His department won plaudits for the swift and effective response way it handled the situation.

"That particular outbreak was handled and put to bed very quickly," says Jonathan Long, who covered the story as livestock editor for Farmers Weekly.

"Defra vets moved quickly; they put in place existing contingency plans and it all worked - simple as that."

It added to Mr Landeg's growing reputation as an efficient trouble-shooter, and followed his role during the 2001 foot and mouth crisis, when he was given the temporary post of Assistant Chief Veterinary Officer.

Shortly after the Bernard Matthews outbreak was contained this year he was rewarded with promotion as deputy to Defra's then chief vet Debby Reynolds.


Married with three sons, Mr Landeg will bring to his current role years of experience as a state veterinary officer.

Although he spent a short period at the start of his career in private practice, since 1975 he has worked for the Ministry of Agriculture, and then its replacement Defra.

He has held a variety of posts within the ministry, working as a field veterinary officer in Essex, and a senior ministry vet in both Preston and Reading.
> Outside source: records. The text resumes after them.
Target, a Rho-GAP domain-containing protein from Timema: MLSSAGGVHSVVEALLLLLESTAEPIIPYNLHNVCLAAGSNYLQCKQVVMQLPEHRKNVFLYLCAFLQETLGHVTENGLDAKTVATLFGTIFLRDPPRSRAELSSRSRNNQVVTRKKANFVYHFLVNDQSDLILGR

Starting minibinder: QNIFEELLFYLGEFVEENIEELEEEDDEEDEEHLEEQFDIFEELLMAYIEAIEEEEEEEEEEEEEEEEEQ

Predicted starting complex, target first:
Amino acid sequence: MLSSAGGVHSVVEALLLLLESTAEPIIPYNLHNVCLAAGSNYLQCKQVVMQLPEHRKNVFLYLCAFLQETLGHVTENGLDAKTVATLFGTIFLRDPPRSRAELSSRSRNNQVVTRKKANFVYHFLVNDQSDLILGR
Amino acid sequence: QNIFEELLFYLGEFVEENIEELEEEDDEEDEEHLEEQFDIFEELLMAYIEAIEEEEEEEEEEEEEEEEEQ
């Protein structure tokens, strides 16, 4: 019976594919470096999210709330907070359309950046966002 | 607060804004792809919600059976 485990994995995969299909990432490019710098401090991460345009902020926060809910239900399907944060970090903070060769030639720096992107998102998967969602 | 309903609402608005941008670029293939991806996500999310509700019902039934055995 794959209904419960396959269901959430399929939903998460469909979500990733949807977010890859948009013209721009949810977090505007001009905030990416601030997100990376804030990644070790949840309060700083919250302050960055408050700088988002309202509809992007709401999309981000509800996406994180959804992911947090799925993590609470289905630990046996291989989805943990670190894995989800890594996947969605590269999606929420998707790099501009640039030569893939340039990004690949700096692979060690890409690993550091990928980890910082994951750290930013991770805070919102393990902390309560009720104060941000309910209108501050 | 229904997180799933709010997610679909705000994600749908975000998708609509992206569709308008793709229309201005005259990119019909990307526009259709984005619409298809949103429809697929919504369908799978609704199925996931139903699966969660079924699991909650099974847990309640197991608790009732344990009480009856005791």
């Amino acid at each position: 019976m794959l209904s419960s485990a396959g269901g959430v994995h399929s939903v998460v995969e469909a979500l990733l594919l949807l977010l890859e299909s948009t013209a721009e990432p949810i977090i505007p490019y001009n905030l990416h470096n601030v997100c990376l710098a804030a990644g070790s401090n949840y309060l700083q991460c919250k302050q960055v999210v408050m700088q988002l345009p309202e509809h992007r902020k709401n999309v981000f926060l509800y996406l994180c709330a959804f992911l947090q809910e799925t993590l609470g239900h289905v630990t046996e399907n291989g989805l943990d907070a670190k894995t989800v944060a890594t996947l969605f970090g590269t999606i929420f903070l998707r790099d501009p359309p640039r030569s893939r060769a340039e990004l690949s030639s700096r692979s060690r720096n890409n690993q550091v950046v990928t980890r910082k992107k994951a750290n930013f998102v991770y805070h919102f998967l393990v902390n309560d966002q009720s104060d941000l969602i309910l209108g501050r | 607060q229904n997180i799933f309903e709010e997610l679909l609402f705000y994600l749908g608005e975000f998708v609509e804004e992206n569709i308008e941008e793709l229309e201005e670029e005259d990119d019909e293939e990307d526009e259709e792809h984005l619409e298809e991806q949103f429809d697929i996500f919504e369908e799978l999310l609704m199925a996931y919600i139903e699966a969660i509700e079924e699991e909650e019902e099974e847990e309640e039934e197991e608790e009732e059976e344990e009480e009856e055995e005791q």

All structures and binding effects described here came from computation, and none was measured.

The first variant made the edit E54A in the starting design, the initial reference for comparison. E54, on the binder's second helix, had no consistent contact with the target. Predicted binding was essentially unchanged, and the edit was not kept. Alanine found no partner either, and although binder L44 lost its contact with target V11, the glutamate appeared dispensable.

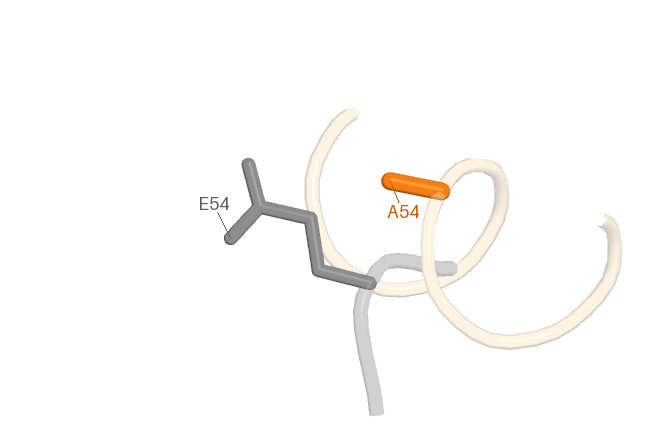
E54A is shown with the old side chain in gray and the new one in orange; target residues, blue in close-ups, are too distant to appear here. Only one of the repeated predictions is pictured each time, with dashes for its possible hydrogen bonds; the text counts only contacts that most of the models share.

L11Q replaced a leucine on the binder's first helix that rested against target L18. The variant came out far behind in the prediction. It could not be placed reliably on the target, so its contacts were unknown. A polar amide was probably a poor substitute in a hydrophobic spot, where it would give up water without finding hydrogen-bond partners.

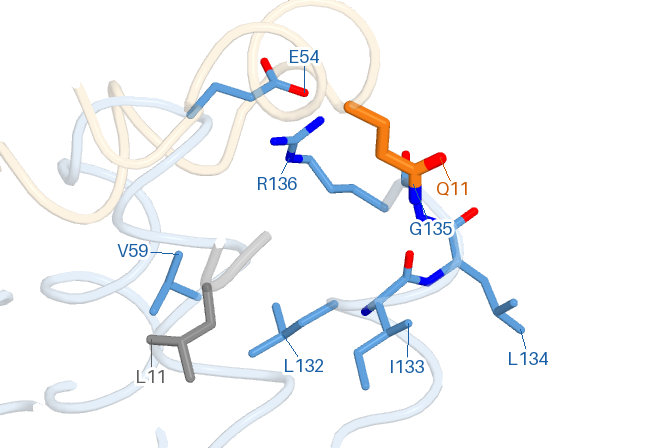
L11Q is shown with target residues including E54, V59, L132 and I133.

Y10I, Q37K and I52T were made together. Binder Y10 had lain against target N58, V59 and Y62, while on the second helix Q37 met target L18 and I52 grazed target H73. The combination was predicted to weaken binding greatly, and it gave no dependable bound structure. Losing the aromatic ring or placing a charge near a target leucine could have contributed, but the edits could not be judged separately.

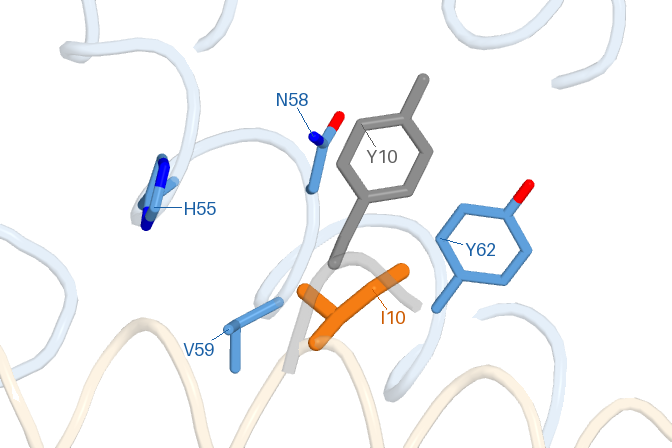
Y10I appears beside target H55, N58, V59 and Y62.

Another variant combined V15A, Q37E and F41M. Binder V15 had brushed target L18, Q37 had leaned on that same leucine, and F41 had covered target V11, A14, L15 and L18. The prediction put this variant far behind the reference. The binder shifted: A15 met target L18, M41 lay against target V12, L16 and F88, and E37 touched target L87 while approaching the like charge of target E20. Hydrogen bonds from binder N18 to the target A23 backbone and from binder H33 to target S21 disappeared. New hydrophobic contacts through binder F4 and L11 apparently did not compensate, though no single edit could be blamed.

He has a particular interest in exotic veterinary diseases.

Fellow vets speak highly of his experience and knowledge.

David Catlow, former president of the British Veterinary Association said: "I have personally known Fred for much of his professional career and can confirm that he is highly thought of by his peers."

"He has an immense practical understanding of animal health at farm level, is very experienced in epizootic disease control - both delivery and policy - and is very personable."

Mr Landeg will need all these qualities and more to reassure those have most to lose from the current bird-flu outbreak - Britain's poultry industry.